Glow returns to Netflix for a third season
Fans of lycra, ladies wrestling and 80s culture have just received the news they’ve been waiting for: The hit Netflix series Glow has wrapped up filming for its third season, and it will be headed back to the on-demand service in June this year. Chavo Guerrero, former WWE wrestler and the show’s wrestling co-ordinator, confirmed the news in an interview with Wrestling Inc, an independent professional wrestling website.
Glow has been something of a surprise hit for Netflix, after initially being seen as a gamble. Getting any professional wrestling-related content on television has been a struggle for networks for some time, as the team responsible for ITV’s ‘World of Wrestling’ would be happy to tell you. A drama series based on an all-female roster of female wrestlers in a failing promotion doesn’t sound like the kind of subject matter that would thrill an audience, but the writing team of Liz Flahive and Carly Mensch have created funny and dramatic scripts that have enchanted audiences.
Both feet firmly in reality
Not everything about Glow is fictional. Although none of the wrestling characters in the Netflix version of the show are “real” (by which we mean they’re not based on wrestlers who existed in real life), the Glow promotion really did exist during the time period depicted in the show. Glow stands for “gorgeous ladies of wrestling”, and a promotion with that name ran from 1986 to 1992 in Las Vegas, just as it does in the Netflix series. One of the original wrestlers from that era, Ursula Hayden, now owns the trademark to the company name and works with Netflix as a series consultant for the show. Hayden has confirmed that in keeping with the attitudes of most of the show’s female characters, the women who joined the real Glow were models and actresses looking to break into Hollywood. They’d never gone looking for a career in wrestling; the sport found its way to them instead.
Most people who don’t have an interest in the subject matter assume that wrestling starts and ends with the American company WWE, but in reality wresting is thriving in many parts of the world including the UK, where progress is the best-known promotion. Wrestling is so popular in Mexico that native promotions like AAA rival WWE for popularity, featuring colourful casts of luchadores who have inspired the characters from the game Lucha Legends. It’s popular with UK-based players, who may have had no idea that they were indirectly interacting with the world of Mexican pro wrestling. Japan also has a thriving wrestling scene, where the New Japan Pro Wrestling promotion has the most fans.
This quiet army of wrestling fans around the world may go some way to explaining why Glow is so popular. Wrestling, with its scripted nature, is really just a violent soap opera. Glow takes that idea and adds even more drama to it, with plenty more space for comedy.
We mentioned at the start of the article that Chavo Guerrero works as the show’s wrestling co-ordinator, and his role goes further than choreography. Every actress on the show has been trained to wrestle to at least a basic level and do most of their own stunts.
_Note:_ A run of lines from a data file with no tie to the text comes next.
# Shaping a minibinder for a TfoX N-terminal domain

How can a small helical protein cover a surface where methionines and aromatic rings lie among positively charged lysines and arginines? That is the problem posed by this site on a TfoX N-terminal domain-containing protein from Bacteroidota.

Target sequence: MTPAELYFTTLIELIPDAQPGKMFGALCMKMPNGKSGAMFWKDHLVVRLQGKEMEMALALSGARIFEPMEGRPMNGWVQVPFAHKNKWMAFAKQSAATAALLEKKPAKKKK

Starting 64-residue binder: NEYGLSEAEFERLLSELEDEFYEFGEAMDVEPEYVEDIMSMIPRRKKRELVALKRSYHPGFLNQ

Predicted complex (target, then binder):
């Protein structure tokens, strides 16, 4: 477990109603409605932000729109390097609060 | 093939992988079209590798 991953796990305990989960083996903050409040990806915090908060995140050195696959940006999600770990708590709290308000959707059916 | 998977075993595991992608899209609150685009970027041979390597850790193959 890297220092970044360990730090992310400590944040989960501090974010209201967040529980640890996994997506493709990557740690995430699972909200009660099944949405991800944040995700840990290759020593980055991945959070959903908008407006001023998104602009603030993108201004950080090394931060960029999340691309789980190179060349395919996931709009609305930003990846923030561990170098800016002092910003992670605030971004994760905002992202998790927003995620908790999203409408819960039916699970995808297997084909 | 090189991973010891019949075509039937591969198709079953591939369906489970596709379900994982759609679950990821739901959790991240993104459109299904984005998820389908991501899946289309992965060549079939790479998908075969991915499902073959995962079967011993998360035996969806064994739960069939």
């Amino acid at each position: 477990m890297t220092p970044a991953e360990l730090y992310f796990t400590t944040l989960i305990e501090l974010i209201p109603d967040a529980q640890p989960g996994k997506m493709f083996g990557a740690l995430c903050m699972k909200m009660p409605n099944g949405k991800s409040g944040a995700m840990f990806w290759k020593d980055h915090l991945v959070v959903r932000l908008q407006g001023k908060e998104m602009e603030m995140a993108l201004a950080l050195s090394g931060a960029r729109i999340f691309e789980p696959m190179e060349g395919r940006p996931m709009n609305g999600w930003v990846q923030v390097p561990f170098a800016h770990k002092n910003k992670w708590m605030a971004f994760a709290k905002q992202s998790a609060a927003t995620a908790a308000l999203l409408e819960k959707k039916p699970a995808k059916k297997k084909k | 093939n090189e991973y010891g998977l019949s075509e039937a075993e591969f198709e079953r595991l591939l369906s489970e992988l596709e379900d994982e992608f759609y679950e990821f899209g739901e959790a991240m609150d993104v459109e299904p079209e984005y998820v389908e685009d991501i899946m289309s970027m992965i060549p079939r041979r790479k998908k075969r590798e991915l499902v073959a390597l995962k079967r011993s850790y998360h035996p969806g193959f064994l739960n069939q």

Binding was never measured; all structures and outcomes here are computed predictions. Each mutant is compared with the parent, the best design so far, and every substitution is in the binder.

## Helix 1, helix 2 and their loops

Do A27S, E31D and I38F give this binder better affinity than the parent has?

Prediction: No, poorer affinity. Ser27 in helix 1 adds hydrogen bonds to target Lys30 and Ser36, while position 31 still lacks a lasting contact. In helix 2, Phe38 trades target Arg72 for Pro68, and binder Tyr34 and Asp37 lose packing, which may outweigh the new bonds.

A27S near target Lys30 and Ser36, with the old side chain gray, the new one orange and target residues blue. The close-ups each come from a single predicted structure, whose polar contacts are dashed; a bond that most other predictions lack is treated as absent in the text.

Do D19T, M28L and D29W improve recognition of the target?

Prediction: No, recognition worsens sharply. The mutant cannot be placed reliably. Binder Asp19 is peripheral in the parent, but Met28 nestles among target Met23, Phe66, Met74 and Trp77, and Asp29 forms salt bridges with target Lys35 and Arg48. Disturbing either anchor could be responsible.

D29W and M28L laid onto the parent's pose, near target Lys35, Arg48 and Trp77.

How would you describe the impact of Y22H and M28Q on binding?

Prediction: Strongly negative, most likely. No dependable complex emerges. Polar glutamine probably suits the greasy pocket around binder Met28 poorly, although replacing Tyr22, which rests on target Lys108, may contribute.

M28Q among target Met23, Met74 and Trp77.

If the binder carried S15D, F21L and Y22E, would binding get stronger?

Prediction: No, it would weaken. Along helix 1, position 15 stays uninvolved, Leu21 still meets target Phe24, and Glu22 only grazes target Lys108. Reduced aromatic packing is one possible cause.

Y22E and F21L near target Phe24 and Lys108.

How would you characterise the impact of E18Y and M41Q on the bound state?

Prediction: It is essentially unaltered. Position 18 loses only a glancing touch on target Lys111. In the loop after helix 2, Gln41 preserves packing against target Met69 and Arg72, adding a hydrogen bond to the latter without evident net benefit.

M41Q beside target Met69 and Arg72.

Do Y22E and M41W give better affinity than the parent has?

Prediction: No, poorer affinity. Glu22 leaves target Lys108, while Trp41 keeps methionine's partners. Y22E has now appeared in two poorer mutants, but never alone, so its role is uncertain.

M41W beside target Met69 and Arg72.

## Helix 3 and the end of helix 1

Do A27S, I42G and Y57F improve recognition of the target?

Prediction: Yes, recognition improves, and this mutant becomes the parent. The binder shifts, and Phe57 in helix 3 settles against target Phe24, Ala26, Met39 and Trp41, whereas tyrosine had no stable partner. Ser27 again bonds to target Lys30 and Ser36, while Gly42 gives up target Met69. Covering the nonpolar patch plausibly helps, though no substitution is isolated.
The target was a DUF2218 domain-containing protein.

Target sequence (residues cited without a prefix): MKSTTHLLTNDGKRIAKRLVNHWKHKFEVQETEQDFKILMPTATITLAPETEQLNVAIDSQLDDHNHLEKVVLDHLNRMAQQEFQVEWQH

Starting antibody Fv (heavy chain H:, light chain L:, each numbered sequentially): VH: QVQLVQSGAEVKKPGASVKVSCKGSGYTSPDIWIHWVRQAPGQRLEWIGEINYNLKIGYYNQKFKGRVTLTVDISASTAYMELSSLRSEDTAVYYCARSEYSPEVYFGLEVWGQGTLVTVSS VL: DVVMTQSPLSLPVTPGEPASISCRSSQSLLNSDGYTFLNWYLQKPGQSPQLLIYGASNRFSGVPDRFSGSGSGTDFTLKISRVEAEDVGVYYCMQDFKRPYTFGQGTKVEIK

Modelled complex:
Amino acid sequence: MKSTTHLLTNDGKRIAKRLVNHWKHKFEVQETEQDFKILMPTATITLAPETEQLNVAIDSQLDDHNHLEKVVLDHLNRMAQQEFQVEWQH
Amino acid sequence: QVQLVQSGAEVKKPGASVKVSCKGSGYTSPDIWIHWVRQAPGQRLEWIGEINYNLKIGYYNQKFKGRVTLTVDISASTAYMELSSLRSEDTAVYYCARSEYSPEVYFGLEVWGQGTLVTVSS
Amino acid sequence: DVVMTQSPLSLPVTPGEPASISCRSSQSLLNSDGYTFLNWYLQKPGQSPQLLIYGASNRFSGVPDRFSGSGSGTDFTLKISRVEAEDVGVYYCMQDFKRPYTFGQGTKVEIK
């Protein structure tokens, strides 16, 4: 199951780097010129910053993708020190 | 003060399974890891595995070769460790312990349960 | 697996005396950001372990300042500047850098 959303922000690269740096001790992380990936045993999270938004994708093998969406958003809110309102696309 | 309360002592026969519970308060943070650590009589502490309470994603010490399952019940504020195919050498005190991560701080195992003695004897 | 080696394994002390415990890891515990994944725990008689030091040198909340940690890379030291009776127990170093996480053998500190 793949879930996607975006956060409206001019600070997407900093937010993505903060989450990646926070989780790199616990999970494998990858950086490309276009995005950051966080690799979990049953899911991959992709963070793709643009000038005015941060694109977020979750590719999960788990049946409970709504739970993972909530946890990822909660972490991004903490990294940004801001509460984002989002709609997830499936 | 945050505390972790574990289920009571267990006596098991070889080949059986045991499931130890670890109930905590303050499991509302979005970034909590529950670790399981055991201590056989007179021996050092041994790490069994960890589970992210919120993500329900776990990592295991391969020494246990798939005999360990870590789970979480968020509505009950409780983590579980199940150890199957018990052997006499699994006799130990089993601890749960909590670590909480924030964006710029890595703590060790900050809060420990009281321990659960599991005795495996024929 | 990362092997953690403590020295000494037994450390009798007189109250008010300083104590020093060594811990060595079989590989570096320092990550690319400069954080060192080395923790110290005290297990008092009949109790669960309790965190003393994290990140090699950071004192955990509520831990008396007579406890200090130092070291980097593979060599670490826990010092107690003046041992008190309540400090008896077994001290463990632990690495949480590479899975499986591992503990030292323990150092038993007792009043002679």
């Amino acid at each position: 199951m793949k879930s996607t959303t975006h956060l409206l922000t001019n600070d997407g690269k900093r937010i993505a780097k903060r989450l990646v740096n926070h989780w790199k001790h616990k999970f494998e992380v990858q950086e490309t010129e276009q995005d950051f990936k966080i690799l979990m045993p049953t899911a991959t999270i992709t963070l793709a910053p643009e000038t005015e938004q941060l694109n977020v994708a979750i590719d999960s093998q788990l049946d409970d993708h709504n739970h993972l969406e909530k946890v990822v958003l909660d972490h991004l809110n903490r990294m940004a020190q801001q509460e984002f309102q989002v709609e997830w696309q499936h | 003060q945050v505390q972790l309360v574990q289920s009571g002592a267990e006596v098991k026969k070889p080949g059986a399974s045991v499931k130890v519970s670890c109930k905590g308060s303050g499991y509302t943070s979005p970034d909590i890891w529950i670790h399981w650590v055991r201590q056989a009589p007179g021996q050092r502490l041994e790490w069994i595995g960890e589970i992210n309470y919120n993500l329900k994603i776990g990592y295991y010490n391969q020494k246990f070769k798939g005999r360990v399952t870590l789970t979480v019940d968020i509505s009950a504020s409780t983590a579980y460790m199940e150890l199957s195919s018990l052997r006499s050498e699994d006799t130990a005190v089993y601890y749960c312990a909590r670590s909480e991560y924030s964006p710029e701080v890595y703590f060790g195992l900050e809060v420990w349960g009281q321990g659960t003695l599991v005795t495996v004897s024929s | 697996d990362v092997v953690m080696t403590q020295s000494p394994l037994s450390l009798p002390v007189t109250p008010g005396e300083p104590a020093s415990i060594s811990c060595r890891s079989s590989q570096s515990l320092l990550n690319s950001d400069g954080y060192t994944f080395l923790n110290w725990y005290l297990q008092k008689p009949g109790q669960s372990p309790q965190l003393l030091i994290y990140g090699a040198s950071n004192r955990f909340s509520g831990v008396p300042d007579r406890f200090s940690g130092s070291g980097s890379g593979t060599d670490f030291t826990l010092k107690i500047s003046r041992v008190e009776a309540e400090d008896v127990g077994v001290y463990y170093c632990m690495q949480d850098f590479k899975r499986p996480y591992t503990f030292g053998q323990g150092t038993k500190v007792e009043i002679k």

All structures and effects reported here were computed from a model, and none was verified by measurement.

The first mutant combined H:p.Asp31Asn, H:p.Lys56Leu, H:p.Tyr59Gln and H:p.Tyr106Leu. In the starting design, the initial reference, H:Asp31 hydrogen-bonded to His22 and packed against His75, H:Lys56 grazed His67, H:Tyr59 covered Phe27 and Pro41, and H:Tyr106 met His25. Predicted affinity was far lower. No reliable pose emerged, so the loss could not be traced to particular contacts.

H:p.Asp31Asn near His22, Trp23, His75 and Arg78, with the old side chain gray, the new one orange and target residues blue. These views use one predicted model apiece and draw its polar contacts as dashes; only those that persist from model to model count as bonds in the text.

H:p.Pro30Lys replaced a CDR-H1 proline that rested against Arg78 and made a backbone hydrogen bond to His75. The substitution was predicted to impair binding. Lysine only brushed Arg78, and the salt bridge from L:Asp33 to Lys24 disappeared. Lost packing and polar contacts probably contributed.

While it was common for real wrestlers to come in and film as body doubles during the first season, this practice had almost entirely ceased in the second season, and may not occur at all in the third as the cast continue to develop their skills. Kia Stevens, who plays Tamme Dawson, is a former WWE pro wrestler. When she picks up Alison Brie and slams her, that slam is happening for real.
What should we expect?
The ending of the second season ended on something of a downbeat note, with the girls failing to get the TV show they were promised, but at the very last second, a strip club owner from Las Vegas announces his interest in hosting a series of Glow live shows. As the final episode of the season ended, the girls were boarding a bus and preparing to set off on their new adventure.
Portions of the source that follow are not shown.